> The task
Without changing a character, return the entries, but not the images they hold.

> Record excerpts
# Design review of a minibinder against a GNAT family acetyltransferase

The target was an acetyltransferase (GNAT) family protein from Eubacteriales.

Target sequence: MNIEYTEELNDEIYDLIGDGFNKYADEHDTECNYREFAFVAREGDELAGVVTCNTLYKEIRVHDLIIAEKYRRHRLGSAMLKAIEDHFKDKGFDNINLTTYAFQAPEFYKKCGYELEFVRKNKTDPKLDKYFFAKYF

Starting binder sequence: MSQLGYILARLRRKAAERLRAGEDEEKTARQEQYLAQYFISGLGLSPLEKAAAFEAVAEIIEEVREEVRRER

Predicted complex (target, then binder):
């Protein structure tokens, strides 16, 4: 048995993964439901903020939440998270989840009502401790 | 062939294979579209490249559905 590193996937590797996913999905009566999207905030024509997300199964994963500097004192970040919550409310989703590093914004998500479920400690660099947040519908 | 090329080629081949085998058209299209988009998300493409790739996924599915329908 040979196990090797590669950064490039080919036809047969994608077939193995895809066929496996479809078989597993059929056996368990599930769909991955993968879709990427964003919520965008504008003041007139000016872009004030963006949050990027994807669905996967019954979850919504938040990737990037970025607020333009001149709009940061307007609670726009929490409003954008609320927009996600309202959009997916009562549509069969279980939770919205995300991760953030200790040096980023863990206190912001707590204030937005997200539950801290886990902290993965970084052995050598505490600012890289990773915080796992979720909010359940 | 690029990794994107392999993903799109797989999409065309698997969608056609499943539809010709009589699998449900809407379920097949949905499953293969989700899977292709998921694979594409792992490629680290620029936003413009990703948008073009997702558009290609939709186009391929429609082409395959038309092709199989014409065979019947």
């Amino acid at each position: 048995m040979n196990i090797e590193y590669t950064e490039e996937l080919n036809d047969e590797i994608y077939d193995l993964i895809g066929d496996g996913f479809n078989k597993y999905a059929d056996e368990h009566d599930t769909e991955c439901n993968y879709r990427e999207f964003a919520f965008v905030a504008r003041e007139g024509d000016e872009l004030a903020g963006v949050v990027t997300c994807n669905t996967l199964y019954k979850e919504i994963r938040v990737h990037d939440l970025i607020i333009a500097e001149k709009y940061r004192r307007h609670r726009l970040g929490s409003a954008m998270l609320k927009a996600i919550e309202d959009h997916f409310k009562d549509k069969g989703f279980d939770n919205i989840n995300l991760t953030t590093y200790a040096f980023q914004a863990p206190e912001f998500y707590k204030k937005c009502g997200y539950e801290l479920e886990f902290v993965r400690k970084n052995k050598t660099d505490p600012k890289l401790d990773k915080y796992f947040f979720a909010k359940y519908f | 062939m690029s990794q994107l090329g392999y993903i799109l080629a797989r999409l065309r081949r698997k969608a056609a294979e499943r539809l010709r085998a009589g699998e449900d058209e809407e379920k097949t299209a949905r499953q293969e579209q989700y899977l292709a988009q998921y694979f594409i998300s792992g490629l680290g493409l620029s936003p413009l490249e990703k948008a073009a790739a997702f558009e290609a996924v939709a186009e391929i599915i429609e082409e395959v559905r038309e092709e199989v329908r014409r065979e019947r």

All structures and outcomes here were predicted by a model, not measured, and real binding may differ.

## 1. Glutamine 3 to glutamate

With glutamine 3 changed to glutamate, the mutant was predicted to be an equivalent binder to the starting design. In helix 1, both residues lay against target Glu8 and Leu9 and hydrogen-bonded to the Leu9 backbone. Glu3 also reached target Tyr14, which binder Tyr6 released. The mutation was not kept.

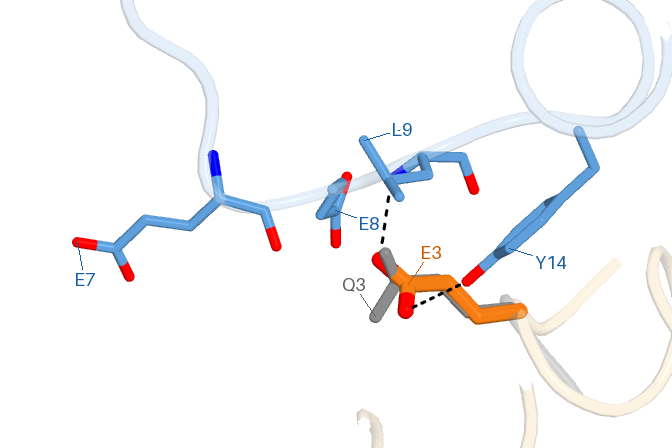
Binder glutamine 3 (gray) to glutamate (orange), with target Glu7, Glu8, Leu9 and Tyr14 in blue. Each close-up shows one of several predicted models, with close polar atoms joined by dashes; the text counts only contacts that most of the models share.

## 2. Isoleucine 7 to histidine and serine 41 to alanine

> Problem solution
# Design review of a minibinder against a GNAT family acetyltransferase

The target was an acetyltransferase (GNAT) family protein from Eubacteriales.

Target sequence: MNIEYTEELNDEIYDLIGDGFNKYADEHDTECNYREFAFVAREGDELAGVVTCNTLYKEIRVHDLIIAEKYRRHRLGSAMLKAIEDHFKDKGFDNINLTTYAFQAPEFYKKCGYELEFVRKNKTDPKLDKYFFAKYF

Starting binder sequence: MSQLGYILARLRRKAAERLRAGEDEEKTARQEQYLAQYFISGLGLSPLEKAAAFEAVAEIIEEVREEVRRER

Predicted complex (target, then binder):
């Protein structure tokens, strides 16, 4: 048995993964439901903020939440998270989840009502401790 | 062939294979579209490249559905 590193996937590797996913999905009566999207905030024509997300199964994963500097004192970040919550409310989703590093914004998500479920400690660099947040519908 | 090329080629081949085998058209299209988009998300493409790739996924599915329908 040979196990090797590669950064490039080919036809047969994608077939193995895809066929496996479809078989597993059929056996368990599930769909991955993968879709990427964003919520965008504008003041007139000016872009004030963006949050990027994807669905996967019954979850919504938040990737990037970025607020333009001149709009940061307007609670726009929490409003954008609320927009996600309202959009997916009562549509069969279980939770919205995300991760953030200790040096980023863990206190912001707590204030937005997200539950801290886990902290993965970084052995050598505490600012890289990773915080796992979720909010359940 | 690029990794994107392999993903799109797989999409065309698997969608056609499943539809010709009589699998449900809407379920097949949905499953293969989700899977292709998921694979594409792992490629680290620029936003413009990703948008073009997702558009290609939709186009391929429609082409395959038309092709199989014409065979019947």
């Amino acid at each position: 048995m040979n196990i090797e590193y590669t950064e490039e996937l080919n036809d047969e590797i994608y077939d193995l993964i895809g066929d496996g996913f479809n078989k597993y999905a059929d056996e368990h009566d599930t769909e991955c439901n993968y879709r990427e999207f964003a919520f965008v905030a504008r003041e007139g024509d000016e872009l004030a903020g963006v949050v990027t997300c994807n669905t996967l199964y019954k979850e919504i994963r938040v990737h990037d939440l970025i607020i333009a500097e001149k709009y940061r004192r307007h609670r726009l970040g929490s409003a954008m998270l609320k927009a996600i919550e309202d959009h997916f409310k009562d549509k069969g989703f279980d939770n919205i989840n995300l991760t953030t590093y200790a040096f980023q914004a863990p206190e912001f998500y707590k204030k937005c009502g997200y539950e801290l479920e886990f902290v993965r400690k970084n052995k050598t660099d505490p600012k890289l401790d990773k915080y796992f947040f979720a909010k359940y519908f | 062939m690029s990794q994107l090329g392999y993903i799109l080629a797989r999409l065309r081949r698997k969608a056609a294979e499943r539809l010709r085998a009589g699998e449900d058209e809407e379920k097949t299209a949905r499953q293969e579209q989700y899977l292709a988009q998921y694979f594409i998300s792992g490629l680290g493409l620029s936003p413009l490249e990703k948008a073009a790739a997702f558009e290609a996924v939709a186009e391929i599915i429609e082409e395959v559905r038309e092709e199989v329908r014409r065979e019947r």

All structures and outcomes here were predicted by a model, not measured, and real binding may differ.

## 1. Glutamine 3 to glutamate

With glutamine 3 changed to glutamate, the mutant was predicted to be an equivalent binder to the starting design. In helix 1, both residues lay against target Glu8 and Leu9 and hydrogen-bonded to the Leu9 backbone. Glu3 also reached target Tyr14, which binder Tyr6 released. The mutation was not kept.

Binder glutamine 3 (gray) to glutamate (orange), with target Glu7, Glu8, Leu9 and Tyr14 in blue. Each close-up shows one of several predicted models, with close polar atoms joined by dashes; the text counts only contacts that most of the models share.

## 2. Isoleucine 7 to histidine and serine 41 to alanine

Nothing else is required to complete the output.